▶ _Action item_: Transcribe exactly the lines below that begin at the line with "A96S beside target" and stop after the line with "Nanobody change A97G, shown with target M17.", leaving out every picture.

Segment Start: Recorded information

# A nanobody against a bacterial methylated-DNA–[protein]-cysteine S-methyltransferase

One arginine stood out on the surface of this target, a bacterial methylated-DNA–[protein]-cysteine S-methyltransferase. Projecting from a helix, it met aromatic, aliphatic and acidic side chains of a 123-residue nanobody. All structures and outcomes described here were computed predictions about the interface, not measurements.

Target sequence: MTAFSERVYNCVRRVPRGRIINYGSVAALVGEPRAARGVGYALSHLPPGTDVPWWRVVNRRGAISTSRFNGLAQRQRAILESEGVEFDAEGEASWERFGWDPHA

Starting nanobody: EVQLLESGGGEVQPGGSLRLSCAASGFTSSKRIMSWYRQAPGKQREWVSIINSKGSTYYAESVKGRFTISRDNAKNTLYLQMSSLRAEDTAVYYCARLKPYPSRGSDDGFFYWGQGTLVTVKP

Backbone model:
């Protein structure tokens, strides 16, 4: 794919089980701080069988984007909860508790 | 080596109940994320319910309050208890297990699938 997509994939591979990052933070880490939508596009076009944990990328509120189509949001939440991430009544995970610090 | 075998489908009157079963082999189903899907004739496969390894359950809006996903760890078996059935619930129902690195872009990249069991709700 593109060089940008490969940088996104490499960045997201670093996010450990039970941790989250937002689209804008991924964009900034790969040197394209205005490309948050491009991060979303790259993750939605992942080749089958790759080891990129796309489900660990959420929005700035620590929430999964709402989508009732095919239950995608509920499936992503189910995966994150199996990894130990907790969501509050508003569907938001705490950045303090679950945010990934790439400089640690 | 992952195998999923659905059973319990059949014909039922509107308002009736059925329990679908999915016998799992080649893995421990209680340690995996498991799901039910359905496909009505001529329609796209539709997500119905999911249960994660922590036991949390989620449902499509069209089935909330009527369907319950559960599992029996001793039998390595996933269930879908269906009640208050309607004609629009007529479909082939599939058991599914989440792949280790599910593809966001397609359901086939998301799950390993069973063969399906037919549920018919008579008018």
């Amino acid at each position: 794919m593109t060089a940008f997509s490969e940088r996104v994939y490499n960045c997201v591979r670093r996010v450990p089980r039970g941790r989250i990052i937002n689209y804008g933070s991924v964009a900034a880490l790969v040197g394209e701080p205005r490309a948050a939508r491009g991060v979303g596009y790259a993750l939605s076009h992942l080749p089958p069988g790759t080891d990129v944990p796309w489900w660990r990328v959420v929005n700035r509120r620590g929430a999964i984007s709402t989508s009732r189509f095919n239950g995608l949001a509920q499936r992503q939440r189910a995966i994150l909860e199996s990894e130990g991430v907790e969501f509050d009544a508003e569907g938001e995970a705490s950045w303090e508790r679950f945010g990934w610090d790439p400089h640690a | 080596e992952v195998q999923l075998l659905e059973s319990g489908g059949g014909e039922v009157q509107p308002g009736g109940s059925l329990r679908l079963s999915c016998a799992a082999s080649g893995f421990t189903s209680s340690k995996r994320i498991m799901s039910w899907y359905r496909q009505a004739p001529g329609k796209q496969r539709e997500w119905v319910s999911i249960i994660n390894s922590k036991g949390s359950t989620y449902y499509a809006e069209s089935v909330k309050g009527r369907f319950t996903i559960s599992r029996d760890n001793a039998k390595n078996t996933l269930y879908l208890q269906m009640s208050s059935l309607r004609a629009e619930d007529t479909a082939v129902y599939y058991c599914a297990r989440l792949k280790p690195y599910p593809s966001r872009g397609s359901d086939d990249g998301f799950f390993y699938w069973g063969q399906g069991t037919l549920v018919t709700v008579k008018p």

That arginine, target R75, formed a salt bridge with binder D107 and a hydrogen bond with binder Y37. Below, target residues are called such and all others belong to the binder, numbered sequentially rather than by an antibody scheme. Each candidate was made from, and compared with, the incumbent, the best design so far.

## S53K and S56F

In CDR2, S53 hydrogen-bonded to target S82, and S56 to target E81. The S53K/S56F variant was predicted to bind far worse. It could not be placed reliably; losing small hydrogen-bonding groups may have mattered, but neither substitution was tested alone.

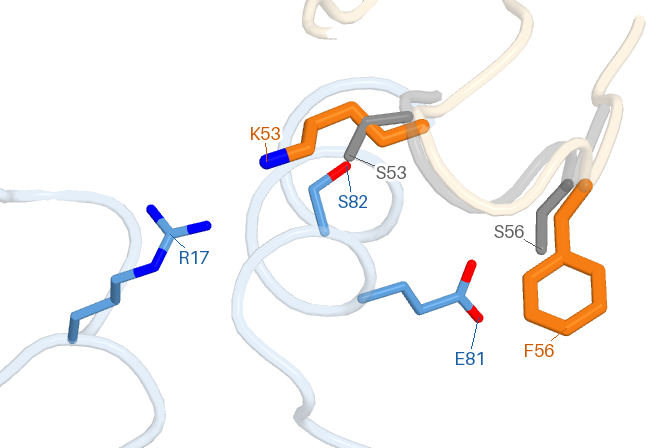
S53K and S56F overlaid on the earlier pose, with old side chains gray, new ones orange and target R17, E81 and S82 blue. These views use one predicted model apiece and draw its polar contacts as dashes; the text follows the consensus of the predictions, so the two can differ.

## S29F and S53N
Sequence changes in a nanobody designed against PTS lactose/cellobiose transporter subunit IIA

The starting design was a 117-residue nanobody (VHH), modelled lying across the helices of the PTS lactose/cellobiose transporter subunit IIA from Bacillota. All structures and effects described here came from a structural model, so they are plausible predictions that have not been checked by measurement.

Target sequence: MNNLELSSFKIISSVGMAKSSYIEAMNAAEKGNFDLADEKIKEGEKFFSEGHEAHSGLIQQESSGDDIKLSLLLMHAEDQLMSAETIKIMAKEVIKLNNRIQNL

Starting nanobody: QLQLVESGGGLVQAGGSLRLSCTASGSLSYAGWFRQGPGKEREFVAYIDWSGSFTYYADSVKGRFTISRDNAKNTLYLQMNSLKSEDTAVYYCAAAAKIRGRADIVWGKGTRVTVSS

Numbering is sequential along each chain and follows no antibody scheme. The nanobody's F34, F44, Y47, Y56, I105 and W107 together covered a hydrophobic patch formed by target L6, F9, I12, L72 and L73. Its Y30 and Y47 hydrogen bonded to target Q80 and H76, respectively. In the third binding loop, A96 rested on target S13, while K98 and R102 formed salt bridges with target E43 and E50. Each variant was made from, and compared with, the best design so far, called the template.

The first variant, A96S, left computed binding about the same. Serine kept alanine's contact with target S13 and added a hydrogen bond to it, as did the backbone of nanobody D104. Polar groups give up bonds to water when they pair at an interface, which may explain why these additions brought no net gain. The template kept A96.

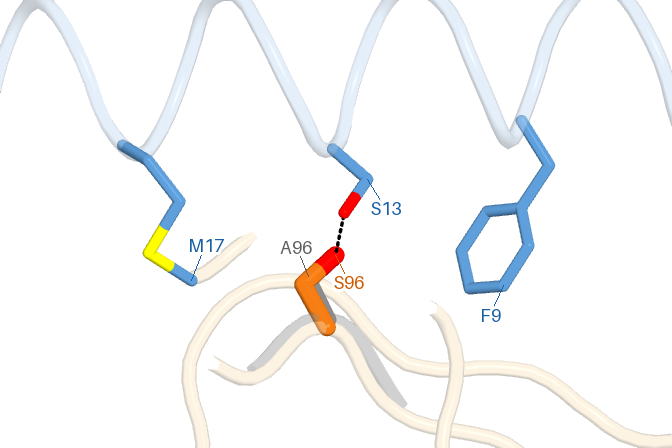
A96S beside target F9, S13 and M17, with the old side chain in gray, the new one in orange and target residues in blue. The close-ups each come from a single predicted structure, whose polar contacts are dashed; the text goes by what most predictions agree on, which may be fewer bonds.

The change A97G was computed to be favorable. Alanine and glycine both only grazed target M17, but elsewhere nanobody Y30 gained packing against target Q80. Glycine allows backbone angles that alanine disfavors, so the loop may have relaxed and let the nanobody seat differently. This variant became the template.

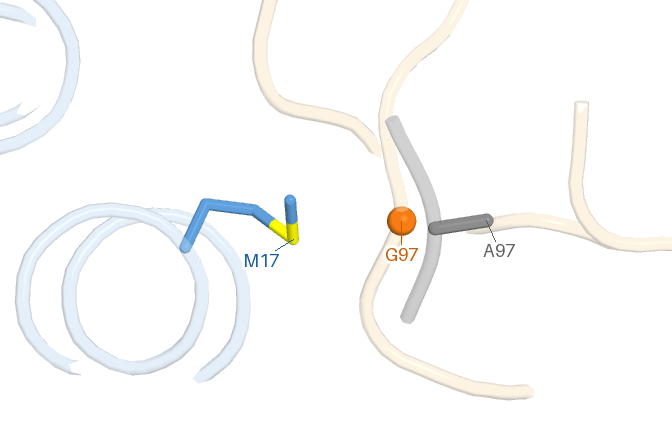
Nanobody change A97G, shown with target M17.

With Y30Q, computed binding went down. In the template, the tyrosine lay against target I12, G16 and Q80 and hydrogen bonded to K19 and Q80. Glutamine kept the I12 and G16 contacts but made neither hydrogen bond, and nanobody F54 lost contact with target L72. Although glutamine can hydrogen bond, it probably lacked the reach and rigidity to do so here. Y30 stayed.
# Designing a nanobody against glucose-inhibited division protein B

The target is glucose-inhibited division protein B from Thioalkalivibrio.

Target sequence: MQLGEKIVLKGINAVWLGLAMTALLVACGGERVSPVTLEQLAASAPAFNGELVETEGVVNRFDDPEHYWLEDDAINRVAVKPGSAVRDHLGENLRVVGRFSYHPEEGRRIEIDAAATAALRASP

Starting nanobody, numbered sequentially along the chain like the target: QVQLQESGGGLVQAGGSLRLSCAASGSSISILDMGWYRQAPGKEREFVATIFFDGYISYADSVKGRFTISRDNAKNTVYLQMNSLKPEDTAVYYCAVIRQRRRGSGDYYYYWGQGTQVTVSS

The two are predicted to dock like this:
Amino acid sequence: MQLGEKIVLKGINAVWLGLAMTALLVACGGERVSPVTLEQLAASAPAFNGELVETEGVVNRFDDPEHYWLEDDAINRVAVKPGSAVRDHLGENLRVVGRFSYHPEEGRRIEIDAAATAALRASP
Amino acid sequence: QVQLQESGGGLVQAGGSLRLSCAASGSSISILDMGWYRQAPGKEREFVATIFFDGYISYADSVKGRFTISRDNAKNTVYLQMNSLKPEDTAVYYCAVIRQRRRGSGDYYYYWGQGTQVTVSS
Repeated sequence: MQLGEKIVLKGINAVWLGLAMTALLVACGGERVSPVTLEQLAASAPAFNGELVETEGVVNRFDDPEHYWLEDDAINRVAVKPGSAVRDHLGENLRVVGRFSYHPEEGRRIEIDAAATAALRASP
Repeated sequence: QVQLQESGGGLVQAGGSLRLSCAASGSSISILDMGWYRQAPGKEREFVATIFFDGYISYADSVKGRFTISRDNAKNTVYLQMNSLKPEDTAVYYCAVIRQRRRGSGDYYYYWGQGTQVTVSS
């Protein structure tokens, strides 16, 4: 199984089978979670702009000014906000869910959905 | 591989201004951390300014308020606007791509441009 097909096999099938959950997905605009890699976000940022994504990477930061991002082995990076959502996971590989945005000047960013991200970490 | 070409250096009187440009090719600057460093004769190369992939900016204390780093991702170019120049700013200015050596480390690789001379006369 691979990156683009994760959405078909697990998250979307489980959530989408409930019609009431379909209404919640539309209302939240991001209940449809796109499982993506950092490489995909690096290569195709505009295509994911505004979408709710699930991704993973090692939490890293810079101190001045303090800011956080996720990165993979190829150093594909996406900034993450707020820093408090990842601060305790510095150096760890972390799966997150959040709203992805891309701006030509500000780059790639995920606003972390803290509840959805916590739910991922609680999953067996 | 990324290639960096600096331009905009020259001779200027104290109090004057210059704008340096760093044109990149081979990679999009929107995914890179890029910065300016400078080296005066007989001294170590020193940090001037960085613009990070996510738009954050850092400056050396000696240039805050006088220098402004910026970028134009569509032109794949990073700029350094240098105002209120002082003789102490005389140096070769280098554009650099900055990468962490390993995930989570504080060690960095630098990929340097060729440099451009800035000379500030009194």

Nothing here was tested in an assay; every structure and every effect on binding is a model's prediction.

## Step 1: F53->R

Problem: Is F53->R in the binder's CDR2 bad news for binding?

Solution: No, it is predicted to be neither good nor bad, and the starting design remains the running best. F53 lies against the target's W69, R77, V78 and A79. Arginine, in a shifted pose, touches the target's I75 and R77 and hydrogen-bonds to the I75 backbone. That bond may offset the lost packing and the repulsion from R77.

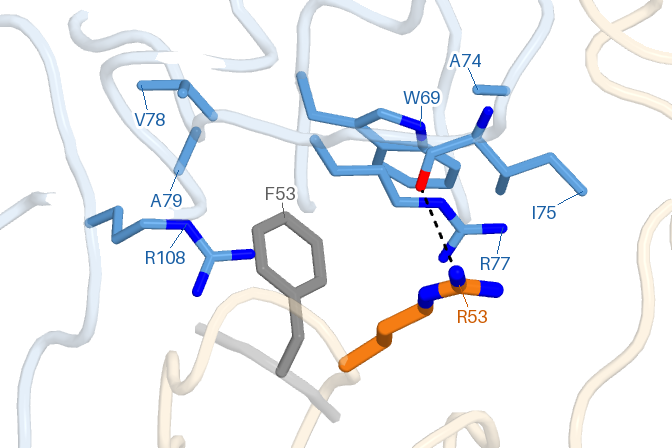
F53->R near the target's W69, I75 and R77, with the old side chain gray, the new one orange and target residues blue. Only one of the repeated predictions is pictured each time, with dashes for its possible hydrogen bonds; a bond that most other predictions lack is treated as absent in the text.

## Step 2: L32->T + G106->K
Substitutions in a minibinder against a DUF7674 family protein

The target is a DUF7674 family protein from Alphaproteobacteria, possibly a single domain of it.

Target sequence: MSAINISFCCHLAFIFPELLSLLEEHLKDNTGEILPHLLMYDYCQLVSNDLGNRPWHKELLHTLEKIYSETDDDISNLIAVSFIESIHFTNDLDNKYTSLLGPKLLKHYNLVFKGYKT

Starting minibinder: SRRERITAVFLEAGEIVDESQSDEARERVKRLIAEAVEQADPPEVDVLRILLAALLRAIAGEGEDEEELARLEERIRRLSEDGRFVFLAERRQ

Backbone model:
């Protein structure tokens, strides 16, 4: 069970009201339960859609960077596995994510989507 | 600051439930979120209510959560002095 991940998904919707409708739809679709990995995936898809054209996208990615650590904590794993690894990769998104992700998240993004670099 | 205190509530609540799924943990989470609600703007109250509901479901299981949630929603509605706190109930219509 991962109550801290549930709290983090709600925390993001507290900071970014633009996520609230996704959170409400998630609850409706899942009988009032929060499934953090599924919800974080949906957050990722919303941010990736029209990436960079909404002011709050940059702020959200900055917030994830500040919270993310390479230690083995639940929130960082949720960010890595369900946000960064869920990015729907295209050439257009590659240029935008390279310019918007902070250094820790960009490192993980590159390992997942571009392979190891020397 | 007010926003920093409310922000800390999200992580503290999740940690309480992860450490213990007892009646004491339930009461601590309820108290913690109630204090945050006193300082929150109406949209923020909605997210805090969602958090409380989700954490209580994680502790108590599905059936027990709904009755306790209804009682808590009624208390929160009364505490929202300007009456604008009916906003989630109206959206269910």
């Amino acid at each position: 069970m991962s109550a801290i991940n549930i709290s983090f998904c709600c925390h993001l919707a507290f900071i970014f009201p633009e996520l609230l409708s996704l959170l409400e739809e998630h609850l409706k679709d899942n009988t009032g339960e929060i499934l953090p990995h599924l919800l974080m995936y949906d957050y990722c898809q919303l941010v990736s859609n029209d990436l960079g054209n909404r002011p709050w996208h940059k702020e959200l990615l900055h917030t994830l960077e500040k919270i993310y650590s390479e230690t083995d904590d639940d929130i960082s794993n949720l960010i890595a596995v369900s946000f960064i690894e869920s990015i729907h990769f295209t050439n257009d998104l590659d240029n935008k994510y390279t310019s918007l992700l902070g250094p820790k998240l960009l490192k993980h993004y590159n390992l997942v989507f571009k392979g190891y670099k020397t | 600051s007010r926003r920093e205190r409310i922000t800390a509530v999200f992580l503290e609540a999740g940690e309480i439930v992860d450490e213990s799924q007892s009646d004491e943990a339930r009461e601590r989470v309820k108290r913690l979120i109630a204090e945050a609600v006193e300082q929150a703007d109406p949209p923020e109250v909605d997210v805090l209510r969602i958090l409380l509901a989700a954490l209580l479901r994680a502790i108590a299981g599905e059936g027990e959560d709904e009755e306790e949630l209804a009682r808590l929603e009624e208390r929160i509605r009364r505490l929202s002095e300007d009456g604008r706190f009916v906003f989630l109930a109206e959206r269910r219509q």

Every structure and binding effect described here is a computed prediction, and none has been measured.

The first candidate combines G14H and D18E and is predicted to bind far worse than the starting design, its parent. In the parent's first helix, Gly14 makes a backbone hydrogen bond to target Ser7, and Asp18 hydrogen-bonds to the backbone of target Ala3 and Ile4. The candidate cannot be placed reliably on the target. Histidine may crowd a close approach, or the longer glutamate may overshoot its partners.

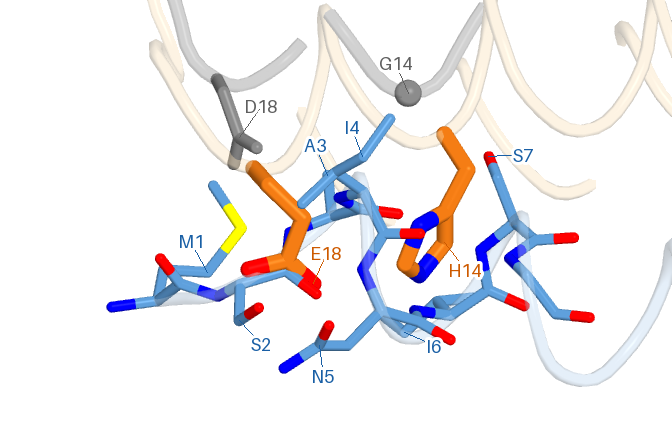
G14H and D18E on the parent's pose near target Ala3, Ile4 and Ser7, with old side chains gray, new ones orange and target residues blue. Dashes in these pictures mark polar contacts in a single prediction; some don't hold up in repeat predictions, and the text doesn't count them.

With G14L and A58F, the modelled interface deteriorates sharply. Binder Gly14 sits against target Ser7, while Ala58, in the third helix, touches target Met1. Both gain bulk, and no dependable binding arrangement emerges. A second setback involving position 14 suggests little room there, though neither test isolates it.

Segment End: Recorded information

▶ _Solution to this exercise_:
A96S beside target F9, S13 and M17, with the old side chain in gray, the new one in orange and target residues in blue. The close-ups each come from a single predicted structure, whose polar contacts are dashed; the text goes by what most predictions agree on, which may be fewer bonds.

The change A97G was computed to be favorable. Alanine and glycine both only grazed target M17, but elsewhere nanobody Y30 gained packing against target Q80. Glycine allows backbone angles that alanine disfavors, so the loop may have relaxed and let the nanobody seat differently. This variant became the template.

Nanobody change A97G, shown with target M17.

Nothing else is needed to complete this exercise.